### Source material
══════════
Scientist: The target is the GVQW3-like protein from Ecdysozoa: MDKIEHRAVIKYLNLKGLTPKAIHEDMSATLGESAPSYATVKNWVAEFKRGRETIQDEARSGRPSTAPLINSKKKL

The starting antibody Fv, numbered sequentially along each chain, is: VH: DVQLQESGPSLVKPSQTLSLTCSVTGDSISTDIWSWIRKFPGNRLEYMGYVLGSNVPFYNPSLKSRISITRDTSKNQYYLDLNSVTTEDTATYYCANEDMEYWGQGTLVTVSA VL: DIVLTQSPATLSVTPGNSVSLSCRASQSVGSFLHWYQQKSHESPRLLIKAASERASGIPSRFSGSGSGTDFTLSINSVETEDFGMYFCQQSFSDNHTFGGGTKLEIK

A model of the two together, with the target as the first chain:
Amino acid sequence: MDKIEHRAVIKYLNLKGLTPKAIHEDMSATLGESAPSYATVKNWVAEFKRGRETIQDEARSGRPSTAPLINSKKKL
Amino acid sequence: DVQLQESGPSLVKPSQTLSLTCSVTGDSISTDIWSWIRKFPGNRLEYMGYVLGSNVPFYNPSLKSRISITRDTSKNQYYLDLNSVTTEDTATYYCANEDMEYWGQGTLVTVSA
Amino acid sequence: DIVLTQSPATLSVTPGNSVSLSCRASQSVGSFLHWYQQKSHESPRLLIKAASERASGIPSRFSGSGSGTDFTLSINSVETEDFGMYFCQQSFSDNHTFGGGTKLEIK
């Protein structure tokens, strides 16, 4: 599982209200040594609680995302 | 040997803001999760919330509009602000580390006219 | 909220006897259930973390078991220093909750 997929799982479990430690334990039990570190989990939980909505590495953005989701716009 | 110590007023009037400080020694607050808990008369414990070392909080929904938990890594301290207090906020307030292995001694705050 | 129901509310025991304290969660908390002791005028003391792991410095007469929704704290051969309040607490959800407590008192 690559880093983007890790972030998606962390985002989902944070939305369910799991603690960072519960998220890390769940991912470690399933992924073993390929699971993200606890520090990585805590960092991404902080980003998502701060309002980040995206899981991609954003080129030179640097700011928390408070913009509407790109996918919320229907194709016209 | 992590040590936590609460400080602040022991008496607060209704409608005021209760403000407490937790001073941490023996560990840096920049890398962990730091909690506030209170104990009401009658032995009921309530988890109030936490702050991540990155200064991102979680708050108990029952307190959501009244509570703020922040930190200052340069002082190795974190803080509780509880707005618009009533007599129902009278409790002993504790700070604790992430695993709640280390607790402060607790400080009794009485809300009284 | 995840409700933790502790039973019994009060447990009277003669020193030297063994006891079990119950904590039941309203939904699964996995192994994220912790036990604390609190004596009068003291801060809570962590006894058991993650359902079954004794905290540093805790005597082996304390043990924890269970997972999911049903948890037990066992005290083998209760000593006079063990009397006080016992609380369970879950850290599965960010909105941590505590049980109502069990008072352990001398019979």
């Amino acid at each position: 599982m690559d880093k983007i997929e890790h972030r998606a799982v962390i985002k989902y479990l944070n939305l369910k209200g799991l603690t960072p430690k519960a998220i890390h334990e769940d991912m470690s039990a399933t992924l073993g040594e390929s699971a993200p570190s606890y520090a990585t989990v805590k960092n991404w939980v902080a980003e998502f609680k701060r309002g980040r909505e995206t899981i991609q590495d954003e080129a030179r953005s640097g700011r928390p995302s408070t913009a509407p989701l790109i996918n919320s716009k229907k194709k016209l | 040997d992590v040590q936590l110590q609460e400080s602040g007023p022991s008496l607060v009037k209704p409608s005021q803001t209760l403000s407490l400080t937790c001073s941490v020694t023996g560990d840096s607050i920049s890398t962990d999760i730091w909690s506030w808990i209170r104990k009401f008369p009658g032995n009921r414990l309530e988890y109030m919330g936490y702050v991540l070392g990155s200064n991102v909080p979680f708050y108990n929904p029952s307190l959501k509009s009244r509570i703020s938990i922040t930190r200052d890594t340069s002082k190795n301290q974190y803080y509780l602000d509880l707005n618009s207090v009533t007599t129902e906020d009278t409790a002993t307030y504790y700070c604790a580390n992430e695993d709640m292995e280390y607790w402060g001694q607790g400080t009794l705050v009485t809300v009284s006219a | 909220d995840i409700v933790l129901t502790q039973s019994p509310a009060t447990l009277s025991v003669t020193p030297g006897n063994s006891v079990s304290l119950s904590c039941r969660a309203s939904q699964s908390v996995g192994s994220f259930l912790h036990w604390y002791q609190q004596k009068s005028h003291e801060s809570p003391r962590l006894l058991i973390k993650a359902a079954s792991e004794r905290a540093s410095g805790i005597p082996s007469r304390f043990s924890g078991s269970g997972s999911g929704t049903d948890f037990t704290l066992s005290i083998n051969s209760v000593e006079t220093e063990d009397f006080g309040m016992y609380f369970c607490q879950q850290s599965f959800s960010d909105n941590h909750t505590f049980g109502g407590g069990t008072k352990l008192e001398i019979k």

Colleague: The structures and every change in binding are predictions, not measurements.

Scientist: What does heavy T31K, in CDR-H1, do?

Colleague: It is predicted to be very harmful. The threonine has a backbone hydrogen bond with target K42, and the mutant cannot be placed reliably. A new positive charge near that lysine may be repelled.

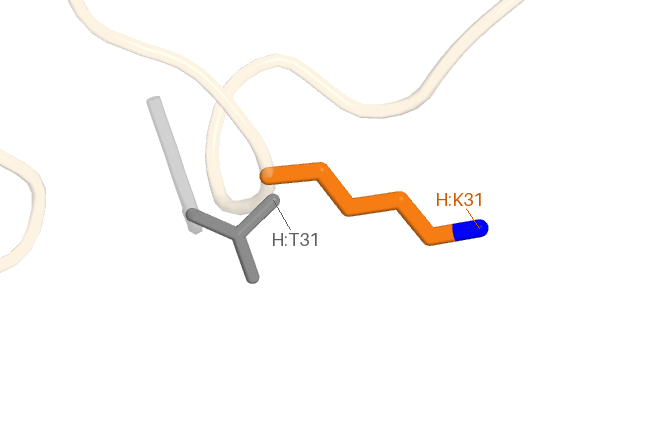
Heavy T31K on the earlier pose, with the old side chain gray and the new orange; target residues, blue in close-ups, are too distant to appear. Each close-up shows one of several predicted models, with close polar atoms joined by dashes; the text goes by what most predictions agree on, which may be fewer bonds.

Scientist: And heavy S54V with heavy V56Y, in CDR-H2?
══════════
Everything from the line with "Colleague: It is" through the end of the records is to be repeated exactly. The pictures are not.

Colleague: It is predicted to be very harmful. The threonine has a backbone hydrogen bond with target K42, and the mutant cannot be placed reliably. A new positive charge near that lysine may be repelled.

Heavy T31K on the earlier pose, with the old side chain gray and the new orange; target residues, blue in close-ups, are too distant to appear. Each close-up shows one of several predicted models, with close polar atoms joined by dashes; the text goes by what most predictions agree on, which may be fewer bonds.

Scientist: And heavy S54V with heavy V56Y, in CDR-H2?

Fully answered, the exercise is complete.